Kamis, 05 Desember 2024

MENGABAIKAN SILA PERTAMA DALAM KAMPANYE POLITIK

 

Oleh

Patrisius Dua Witin

 

Pilpres, Pileg, dan Pilkada telah berakhir meskipun kita tahu bahwa  hampir sebagian masyarakat masih menelan pilpahit dalam ajang pesta Demokrasi. Hal ini terbukti bahwa banyak persoalan yang telah diangkat ke tingkat MK dan juga Bawaslu. Apapun persoalannya tentu diselesaikan dengan damai karena Negara kita harus bergerak maju menuju Kemakmuran, keadilan, dan Kesejahteraan bersama.

Menarik bahwa semua kandidat sangat getol berkampanye  tentang “keadilan” (sila kedua), tentang “persatuan” (sila ketiga), tentang “Demokrasi” (sila keempat), tentang “Kesejahteraan Sosial” (sila kelima). Sementara Sila pertama yang diurutkan paling awal dalam dasar negara kita justru agama yang berurusan dengan “Ketuhanan Yang Mahaesa” dipakai untuk memecah belah para pemilih bahkan diuber-uber menuju ke tingkat sara.

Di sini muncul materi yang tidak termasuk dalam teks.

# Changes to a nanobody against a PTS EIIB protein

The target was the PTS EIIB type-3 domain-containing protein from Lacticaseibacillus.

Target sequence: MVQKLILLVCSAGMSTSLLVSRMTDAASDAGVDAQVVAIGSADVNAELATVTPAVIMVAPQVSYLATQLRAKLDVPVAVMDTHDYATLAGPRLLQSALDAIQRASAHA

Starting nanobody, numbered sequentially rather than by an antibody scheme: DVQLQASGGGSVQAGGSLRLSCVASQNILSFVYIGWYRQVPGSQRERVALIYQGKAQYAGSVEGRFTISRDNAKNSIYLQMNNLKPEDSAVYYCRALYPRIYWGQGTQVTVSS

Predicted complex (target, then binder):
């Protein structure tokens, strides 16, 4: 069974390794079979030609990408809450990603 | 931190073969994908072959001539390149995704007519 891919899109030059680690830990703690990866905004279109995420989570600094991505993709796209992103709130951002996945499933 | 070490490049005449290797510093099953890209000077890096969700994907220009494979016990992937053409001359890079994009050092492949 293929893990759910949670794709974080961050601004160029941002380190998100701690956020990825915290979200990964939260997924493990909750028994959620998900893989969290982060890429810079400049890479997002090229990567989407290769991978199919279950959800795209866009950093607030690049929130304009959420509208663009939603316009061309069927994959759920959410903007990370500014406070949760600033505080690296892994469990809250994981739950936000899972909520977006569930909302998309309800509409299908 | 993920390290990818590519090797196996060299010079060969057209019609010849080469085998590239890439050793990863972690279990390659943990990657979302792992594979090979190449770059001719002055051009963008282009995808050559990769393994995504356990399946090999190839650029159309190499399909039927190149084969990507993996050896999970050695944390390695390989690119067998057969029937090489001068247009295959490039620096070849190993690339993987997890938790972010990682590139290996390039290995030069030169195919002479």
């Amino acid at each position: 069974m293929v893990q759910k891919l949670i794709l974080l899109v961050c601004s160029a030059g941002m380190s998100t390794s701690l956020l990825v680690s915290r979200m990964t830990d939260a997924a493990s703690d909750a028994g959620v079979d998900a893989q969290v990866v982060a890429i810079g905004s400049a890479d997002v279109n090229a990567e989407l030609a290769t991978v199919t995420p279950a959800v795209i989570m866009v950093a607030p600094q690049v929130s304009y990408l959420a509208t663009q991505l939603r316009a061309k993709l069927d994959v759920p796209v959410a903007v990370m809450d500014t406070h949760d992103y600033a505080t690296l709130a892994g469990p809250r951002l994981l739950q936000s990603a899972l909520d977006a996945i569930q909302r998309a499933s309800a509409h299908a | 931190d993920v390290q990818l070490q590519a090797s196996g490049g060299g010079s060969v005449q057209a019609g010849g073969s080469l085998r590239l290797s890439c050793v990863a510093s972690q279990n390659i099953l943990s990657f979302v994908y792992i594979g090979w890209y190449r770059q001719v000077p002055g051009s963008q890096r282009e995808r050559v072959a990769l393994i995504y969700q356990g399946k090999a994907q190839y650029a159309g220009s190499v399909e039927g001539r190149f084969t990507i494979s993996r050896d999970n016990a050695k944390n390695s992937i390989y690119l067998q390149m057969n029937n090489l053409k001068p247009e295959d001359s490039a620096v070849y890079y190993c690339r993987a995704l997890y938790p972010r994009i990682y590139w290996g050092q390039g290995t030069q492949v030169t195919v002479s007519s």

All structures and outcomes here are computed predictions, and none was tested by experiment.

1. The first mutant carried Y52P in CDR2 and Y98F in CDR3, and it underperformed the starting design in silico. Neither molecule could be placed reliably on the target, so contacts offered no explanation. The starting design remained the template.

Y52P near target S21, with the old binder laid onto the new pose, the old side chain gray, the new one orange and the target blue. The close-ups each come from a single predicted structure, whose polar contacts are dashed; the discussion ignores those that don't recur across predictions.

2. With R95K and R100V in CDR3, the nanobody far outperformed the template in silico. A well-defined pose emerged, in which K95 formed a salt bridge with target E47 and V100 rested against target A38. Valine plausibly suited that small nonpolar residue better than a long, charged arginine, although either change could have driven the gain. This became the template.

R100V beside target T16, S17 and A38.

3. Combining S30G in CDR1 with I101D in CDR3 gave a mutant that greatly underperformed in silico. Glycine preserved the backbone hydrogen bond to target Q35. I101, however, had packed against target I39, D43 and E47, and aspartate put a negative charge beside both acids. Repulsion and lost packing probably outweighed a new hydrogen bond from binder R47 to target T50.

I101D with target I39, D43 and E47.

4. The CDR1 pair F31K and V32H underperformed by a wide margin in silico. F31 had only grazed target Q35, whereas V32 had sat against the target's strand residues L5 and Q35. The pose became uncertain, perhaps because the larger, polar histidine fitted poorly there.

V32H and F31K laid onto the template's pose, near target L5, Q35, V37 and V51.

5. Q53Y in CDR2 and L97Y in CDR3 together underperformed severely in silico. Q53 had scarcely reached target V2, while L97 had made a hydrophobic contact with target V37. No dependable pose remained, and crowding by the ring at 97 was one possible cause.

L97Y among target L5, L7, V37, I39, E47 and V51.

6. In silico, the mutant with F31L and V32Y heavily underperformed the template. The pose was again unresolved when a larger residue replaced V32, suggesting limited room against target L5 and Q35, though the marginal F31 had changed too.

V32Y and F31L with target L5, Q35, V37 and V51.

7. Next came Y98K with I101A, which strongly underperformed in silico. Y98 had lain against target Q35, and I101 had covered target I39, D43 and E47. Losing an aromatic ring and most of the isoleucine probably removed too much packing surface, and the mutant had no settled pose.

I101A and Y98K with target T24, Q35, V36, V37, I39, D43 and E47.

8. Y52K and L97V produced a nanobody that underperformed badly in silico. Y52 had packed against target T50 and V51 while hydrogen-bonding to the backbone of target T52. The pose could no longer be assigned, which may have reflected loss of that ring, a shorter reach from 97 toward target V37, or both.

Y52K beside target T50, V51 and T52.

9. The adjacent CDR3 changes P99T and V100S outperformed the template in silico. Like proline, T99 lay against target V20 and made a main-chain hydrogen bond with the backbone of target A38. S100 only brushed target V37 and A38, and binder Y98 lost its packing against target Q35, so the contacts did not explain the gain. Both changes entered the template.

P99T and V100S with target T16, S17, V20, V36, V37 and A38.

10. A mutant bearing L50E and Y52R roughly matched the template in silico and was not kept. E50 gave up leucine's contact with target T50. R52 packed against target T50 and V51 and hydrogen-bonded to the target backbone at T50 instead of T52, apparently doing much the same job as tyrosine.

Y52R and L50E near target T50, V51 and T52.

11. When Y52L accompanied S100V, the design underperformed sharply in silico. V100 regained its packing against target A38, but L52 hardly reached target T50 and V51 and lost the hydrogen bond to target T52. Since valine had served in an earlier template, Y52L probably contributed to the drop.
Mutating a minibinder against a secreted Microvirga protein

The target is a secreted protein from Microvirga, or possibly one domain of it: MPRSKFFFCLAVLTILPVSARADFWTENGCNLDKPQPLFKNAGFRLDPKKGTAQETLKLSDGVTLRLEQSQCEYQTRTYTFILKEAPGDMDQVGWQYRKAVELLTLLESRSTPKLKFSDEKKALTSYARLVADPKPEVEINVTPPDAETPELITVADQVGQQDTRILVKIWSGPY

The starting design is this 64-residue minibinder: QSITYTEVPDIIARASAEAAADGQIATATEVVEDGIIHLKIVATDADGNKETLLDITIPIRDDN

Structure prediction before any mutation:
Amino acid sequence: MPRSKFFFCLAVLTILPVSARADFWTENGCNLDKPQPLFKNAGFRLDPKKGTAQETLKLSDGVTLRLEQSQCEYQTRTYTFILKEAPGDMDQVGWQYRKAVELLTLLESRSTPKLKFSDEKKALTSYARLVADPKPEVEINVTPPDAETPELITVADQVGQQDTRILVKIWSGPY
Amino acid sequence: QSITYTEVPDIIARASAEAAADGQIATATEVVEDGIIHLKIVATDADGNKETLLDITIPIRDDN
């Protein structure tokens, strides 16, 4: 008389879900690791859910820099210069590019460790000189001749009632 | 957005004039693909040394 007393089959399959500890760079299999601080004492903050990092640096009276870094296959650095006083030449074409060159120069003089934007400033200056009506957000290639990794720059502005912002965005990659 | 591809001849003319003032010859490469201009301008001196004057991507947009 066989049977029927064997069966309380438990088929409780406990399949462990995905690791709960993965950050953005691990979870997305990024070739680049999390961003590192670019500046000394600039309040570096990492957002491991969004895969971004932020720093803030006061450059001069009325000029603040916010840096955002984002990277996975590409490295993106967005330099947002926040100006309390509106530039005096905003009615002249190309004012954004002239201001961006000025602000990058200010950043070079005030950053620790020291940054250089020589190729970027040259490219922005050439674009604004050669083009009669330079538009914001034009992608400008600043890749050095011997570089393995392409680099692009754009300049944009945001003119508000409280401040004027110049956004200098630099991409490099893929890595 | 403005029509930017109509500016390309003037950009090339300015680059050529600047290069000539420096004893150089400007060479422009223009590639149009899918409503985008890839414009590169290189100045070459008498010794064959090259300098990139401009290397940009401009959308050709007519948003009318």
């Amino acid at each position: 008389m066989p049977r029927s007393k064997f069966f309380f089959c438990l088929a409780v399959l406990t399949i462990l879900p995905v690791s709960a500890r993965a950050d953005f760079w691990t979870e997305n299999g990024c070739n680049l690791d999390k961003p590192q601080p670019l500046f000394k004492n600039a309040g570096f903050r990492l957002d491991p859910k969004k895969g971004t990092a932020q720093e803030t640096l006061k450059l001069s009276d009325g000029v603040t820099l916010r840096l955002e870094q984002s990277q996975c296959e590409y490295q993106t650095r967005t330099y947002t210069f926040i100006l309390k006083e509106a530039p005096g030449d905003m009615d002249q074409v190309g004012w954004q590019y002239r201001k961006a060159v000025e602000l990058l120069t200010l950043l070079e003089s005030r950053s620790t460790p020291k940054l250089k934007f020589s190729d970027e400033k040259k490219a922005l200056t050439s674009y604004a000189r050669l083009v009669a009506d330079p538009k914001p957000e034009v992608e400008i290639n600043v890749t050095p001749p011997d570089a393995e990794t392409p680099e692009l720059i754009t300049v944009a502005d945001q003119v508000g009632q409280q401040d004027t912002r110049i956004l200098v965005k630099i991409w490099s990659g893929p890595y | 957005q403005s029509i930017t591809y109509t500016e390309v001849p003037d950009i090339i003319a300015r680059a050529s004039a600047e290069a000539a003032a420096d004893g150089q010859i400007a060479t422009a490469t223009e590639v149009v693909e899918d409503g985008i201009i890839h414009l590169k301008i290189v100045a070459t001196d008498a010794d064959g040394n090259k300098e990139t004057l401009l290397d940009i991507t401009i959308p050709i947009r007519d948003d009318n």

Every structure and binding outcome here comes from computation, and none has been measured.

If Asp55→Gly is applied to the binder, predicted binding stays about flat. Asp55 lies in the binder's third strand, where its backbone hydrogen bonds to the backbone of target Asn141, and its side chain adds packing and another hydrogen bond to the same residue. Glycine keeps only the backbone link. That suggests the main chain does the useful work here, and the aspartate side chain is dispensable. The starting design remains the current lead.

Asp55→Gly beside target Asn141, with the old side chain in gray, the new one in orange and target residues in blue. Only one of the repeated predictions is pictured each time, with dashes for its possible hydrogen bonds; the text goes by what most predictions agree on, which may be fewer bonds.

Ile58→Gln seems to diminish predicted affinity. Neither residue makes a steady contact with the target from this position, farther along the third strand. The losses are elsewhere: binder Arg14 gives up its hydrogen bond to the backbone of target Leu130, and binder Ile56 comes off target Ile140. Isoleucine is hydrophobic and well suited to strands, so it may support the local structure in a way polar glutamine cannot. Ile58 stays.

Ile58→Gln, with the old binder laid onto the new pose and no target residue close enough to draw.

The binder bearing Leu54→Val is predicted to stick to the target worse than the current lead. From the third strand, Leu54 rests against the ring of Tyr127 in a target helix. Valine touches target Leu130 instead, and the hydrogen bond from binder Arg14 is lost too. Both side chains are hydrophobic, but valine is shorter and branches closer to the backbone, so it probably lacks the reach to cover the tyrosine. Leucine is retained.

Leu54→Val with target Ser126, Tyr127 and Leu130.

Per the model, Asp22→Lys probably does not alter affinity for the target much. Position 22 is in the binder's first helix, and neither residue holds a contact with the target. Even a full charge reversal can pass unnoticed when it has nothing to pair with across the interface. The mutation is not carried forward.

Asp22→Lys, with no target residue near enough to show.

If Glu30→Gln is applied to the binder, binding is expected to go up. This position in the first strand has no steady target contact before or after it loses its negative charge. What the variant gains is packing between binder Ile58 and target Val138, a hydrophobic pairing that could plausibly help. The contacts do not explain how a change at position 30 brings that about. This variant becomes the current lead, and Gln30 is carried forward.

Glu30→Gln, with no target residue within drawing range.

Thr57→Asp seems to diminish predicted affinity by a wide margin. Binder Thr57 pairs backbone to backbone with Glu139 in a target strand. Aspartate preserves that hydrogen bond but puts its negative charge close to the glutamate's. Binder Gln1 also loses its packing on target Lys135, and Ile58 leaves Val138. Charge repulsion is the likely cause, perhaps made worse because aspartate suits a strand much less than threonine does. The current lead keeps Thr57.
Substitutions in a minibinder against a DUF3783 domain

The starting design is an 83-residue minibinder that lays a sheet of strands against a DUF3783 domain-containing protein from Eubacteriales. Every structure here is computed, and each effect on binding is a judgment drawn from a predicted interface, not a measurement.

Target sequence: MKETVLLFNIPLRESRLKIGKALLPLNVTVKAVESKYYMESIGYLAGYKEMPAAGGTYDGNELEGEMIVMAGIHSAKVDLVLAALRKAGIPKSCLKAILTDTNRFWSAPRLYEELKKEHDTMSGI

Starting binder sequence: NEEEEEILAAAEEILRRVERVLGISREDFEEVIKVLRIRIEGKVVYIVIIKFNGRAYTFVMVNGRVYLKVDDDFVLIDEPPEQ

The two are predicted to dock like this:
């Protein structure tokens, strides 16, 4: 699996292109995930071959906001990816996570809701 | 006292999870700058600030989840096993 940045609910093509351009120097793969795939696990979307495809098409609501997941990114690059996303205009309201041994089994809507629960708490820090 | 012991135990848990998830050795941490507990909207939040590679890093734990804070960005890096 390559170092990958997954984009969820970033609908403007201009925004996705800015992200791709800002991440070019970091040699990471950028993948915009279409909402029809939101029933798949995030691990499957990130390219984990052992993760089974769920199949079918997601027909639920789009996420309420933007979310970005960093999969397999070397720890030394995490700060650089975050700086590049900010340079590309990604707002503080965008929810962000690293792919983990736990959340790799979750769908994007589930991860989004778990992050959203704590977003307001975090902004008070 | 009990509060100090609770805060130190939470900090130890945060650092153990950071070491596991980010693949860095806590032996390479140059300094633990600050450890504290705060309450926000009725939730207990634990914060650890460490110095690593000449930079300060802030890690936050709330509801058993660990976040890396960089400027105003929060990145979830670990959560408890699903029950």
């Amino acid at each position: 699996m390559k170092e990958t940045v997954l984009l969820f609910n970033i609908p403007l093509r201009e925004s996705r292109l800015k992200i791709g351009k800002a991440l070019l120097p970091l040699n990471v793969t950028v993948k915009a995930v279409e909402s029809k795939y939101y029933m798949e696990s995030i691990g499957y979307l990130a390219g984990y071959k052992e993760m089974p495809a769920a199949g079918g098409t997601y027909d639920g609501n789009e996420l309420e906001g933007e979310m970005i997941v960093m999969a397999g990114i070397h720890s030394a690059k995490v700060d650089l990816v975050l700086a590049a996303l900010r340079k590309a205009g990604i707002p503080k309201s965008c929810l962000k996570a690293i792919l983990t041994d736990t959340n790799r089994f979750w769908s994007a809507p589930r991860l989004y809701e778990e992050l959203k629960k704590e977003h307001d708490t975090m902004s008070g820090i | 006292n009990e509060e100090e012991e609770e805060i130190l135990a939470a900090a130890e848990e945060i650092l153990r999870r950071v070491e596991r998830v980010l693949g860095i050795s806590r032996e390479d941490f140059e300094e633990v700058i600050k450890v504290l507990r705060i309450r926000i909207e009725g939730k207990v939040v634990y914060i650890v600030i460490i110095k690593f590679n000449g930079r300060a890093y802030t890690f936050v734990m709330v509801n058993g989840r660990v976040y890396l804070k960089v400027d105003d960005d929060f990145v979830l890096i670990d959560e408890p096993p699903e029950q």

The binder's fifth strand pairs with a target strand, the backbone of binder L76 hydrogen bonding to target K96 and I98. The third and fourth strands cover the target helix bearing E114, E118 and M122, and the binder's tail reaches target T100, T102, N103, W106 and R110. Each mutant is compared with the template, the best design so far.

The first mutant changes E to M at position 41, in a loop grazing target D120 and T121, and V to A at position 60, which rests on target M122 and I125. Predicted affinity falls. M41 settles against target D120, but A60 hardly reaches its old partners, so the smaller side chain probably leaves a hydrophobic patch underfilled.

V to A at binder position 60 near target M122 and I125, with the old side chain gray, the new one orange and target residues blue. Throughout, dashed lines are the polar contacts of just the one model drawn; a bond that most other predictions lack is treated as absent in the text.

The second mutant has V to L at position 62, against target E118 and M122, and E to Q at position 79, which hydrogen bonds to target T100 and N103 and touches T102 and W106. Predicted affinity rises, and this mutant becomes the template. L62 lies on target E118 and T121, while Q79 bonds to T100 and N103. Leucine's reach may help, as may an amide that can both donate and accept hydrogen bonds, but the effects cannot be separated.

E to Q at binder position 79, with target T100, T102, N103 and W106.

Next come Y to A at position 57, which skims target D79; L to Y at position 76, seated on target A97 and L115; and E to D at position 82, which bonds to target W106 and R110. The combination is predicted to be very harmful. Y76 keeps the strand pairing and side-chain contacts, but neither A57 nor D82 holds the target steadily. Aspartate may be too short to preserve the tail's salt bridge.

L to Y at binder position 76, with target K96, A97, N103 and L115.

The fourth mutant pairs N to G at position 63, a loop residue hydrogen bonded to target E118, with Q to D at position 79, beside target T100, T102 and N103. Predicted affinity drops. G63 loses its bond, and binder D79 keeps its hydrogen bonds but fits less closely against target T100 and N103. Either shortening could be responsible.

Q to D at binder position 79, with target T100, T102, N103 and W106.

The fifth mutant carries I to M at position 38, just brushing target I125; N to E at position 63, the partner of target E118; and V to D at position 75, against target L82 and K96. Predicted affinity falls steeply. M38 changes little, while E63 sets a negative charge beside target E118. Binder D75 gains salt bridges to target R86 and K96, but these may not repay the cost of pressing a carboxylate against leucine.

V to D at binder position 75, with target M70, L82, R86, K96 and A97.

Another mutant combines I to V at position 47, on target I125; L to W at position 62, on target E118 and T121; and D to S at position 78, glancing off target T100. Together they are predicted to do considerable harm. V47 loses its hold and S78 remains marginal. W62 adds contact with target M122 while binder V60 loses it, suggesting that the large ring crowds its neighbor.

Sila pertama “Ketuhanan Yang Mahaesa”  pertama-tama adalah bertalian dengan negara harus menjamin kebebasan rakyat untuk memilih agamanya sesuai dengan kepercayaannya masing-masing. Kedua, bahwa negara menjamin kebebasan para pemeluk agama untuk mendirikan rumah ibadat agar masyarakat dengan aman menjalankan ibadat sesuai dengan sila pertama. Ketiga bahwa Negara menjamin untuk mengalokasikan dana untuk pembangunan rumah-rumah ibadat.  Bagian kedua dan ketiga menjadi problematika sampai saat ini. Pemerintah hampir menutup mata dengan persoalan-persoalan yang dihadapi masyarakat di lapangan. Katakan saja di beberapa daerah tertentu, betapa sulitnya orang mendirikan rumah ibadat bahkan yang adapun ditutup. Kedua bahwa betapa sulitnya negara mengalokasikan dana untuk merehab dan mendirikan rumah-rumah ibadat.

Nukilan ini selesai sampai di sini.